La nomination de Barthélemy foudroya les trois directeurs qui marchaient ensemble, bien qu'au fond ils ne s'aimassent pas ; mais un même intérêt les réunissait, et eux qui avaient cru gagner une victoire en éloignant Letourneur, la virent se changer en défaite par la venue de Barthélemy. Car, quoi qu'on dise ou quoi qu'on imprime, il est certain que le départ de Letourneur ne fut pas l'effet du hasard ; on prit cet homme par l'avarice, qu'il poussait à un degré tel, que l'on pouvait faire sur lui les contes les plus absurdes sans paraitre s'éloigner de la vérité. Entre autres, j'ai entendu répéter celui-ci.

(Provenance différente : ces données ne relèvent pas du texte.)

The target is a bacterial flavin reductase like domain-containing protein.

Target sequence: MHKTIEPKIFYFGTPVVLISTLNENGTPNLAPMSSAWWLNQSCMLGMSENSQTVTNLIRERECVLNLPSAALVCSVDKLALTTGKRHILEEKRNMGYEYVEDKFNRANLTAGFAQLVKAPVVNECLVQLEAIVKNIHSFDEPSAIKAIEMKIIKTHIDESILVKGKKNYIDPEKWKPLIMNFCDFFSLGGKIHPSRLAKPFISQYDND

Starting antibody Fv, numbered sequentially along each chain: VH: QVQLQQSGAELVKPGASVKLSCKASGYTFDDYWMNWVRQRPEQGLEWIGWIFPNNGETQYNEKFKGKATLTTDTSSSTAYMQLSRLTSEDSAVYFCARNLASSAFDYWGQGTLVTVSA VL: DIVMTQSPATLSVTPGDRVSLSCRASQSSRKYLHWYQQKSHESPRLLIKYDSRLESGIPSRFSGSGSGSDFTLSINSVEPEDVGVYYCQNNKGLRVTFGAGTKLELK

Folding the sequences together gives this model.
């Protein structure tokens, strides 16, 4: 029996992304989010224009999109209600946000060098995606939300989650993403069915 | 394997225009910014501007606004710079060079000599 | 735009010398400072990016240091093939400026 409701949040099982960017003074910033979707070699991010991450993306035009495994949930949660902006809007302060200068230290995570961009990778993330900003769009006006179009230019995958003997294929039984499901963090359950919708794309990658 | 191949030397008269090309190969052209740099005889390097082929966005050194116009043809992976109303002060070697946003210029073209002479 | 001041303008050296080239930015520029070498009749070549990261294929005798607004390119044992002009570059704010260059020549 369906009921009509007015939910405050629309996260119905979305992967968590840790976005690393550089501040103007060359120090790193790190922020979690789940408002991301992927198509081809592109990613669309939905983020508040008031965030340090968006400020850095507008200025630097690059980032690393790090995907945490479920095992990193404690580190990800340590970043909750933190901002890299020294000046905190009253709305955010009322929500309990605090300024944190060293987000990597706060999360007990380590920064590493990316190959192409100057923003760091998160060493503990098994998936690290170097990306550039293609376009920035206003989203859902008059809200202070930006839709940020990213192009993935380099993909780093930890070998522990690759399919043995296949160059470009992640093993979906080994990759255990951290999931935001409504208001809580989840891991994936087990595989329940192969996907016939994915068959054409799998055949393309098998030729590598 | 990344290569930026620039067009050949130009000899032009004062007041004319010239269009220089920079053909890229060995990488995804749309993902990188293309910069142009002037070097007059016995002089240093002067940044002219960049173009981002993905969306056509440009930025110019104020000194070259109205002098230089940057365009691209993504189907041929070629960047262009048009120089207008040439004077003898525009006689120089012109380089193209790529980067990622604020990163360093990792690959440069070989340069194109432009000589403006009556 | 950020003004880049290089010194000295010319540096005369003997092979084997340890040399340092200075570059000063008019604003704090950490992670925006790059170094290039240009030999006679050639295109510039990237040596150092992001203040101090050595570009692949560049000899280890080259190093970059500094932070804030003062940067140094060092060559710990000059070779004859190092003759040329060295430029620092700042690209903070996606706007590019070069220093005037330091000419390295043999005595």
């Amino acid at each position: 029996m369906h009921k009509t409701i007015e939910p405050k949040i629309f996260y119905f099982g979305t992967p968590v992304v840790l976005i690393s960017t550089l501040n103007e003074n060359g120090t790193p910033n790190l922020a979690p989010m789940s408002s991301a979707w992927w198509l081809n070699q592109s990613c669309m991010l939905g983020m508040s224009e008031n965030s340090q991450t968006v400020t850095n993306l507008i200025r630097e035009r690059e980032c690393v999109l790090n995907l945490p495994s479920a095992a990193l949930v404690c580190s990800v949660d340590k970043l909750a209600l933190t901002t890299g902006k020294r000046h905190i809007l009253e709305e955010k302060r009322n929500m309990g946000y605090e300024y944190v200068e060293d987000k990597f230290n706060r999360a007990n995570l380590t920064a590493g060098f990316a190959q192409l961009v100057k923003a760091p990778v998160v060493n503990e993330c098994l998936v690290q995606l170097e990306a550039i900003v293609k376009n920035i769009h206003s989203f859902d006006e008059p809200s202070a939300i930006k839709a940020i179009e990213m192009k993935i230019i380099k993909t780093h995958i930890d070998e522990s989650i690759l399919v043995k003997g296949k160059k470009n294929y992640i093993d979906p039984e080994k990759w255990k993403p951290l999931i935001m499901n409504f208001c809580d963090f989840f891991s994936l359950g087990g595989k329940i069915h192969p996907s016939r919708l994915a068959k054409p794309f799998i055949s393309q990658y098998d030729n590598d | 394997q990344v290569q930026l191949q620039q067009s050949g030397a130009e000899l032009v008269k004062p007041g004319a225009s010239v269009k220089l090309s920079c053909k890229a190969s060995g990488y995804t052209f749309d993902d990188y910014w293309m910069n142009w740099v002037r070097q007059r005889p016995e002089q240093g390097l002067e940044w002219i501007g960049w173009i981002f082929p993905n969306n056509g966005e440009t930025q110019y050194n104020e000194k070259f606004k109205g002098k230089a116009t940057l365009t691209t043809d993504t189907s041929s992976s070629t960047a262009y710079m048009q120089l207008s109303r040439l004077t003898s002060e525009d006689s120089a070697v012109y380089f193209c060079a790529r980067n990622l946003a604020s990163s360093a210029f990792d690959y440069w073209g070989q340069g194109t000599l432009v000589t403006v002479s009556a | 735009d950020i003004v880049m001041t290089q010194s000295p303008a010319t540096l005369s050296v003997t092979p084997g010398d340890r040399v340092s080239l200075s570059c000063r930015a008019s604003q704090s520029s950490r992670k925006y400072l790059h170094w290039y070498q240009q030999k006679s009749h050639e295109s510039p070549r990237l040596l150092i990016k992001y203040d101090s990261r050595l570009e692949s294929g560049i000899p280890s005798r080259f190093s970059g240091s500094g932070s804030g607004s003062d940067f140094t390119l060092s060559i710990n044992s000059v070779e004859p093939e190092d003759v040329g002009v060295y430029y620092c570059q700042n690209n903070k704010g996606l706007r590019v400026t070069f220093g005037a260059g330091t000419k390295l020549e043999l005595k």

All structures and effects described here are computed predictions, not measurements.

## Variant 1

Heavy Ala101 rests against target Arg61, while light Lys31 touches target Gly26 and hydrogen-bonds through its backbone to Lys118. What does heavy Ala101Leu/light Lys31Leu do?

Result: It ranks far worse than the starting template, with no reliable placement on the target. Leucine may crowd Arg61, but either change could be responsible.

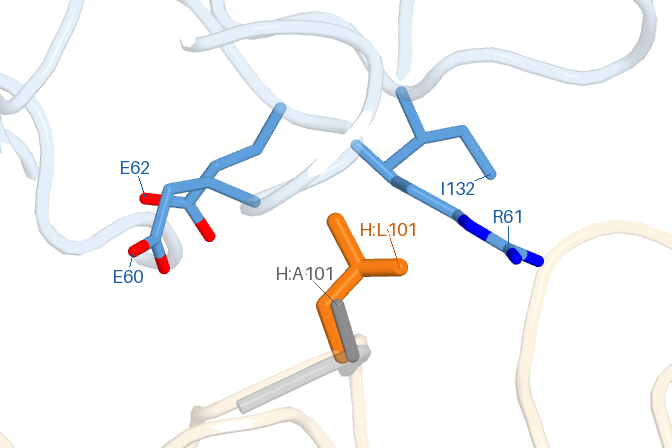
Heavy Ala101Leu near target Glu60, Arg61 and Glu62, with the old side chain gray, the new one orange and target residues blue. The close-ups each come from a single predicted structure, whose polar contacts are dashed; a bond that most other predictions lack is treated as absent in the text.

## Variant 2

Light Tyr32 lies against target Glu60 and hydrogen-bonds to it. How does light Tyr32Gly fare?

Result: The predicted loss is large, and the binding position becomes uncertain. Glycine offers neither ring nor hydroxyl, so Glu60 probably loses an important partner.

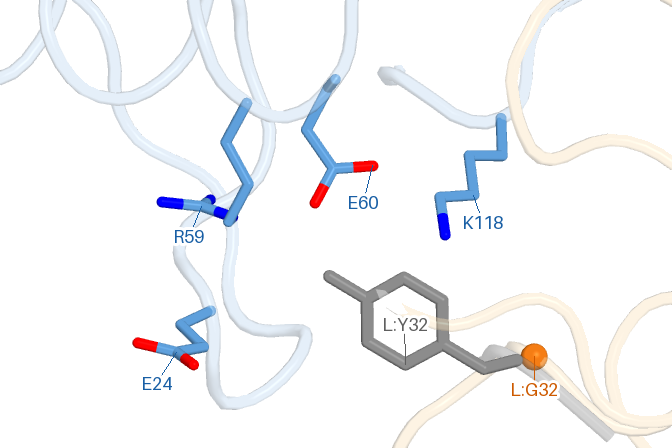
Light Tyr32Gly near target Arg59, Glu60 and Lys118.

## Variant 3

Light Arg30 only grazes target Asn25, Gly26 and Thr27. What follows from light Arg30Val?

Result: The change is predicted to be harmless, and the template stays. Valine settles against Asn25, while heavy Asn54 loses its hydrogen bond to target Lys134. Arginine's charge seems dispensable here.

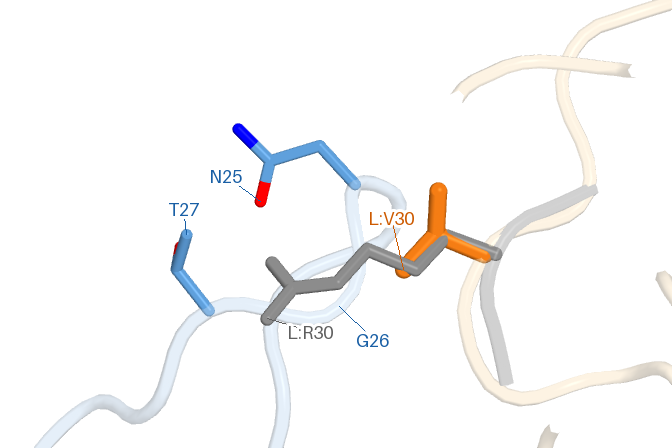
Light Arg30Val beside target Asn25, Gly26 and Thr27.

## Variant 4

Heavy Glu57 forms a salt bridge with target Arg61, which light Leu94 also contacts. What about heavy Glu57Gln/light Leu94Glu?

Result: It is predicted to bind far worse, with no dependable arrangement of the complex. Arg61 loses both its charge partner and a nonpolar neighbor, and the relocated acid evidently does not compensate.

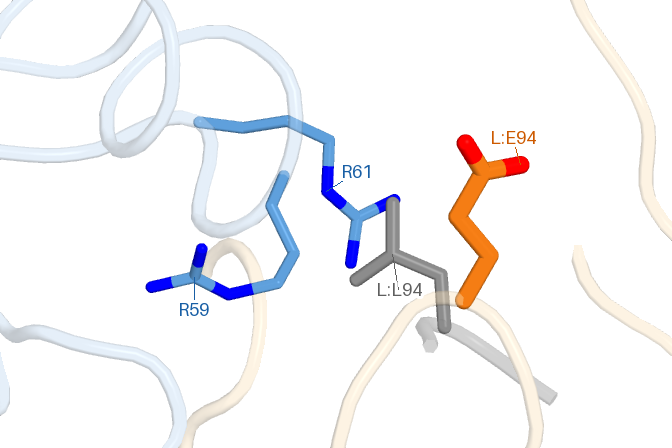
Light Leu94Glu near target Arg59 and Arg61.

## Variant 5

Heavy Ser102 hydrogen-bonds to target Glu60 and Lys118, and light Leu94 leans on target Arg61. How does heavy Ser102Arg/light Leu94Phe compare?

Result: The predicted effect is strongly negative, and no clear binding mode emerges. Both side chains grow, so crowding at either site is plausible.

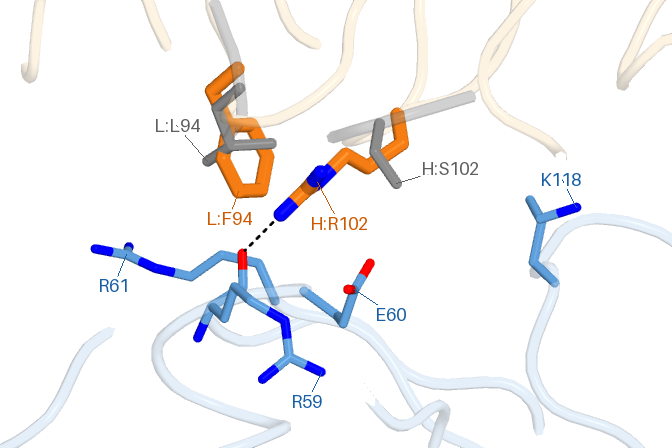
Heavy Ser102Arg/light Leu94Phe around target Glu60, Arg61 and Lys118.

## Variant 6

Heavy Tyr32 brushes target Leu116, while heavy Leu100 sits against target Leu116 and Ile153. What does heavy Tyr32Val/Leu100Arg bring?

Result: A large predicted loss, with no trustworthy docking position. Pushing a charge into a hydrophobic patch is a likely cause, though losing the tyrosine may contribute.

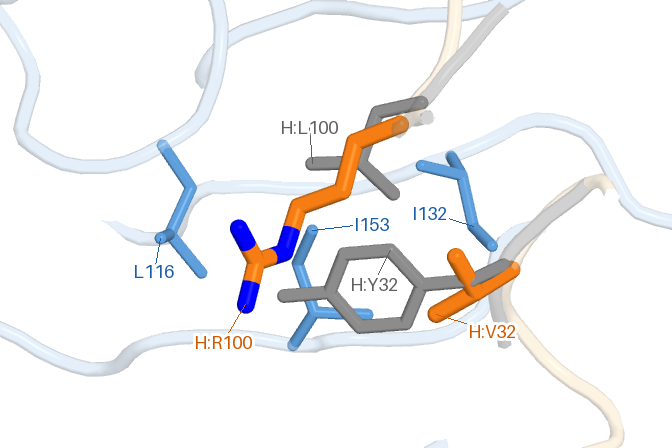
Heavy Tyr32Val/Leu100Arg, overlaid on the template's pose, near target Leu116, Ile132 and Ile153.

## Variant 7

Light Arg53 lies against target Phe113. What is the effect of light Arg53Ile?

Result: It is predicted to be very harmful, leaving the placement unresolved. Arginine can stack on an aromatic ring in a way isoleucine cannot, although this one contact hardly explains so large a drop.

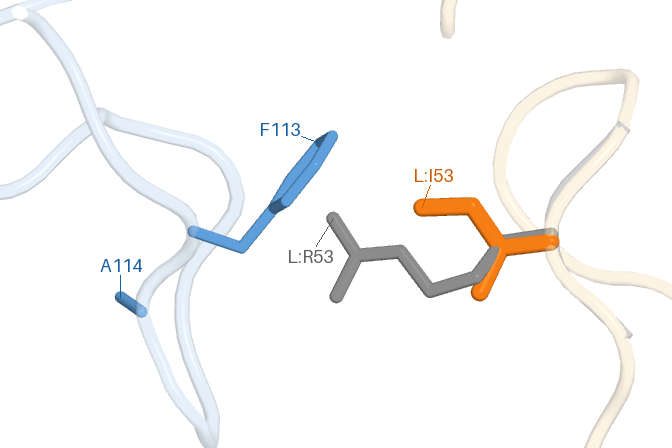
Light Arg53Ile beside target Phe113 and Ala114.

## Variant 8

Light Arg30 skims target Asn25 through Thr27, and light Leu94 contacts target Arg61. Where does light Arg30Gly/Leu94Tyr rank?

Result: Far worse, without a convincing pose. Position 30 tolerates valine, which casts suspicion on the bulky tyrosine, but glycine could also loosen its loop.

Letourneur était arrivé au Luxembourg sur une charrette qui portait son mobilier particulier. Là il veillait sur la cuisine de Barras, et avait fini par contracter une amitié étroite avec le chef de son collègue, ce qui lui permettait de s'approvisionner d'une foule de débris de table qui servaient a la sienne, où parfois il apportait par mégarde un plat détourné de celle si somptueuse de Barras. On m'a dit que, dans sn petite ville, un personnage, digne de lui par ses manières harpagonnes, reçut sa visite un certain soir. Une lampe à petite mèche éclairait la chambre ; le maitre du logis dit à Letourneur : La lumière est inutile, puisque nous n'avons qu’à parler. Sur ce, il souffla le pâle lumignon, et les voilà dans une obscurité profonde, discutant des thèses d’une savante économie. L'heure de la retraite sonne, la lampe est rallumée, et laisse voir Letourneur occupé à revêtir sa culotte. Quoi ! vous l'aviez quittée !Nous étions sans lumière ; et en se remuant on use tant ce qu'on porte, que j'ai cru pouvoir épargner celle-là. Il n'y a pas dix ans que je l'ai achetée presque neuve ; aussi je me flatte qu'elle ira loin.

Lorsqu'on narra devant moi cette anecdote, je dis au conteur : Elle est renouvelée des Grecs.

Et n'en est pas moins exacte. Les avares, non mieux que nos gens de lettres, n'inventent plus.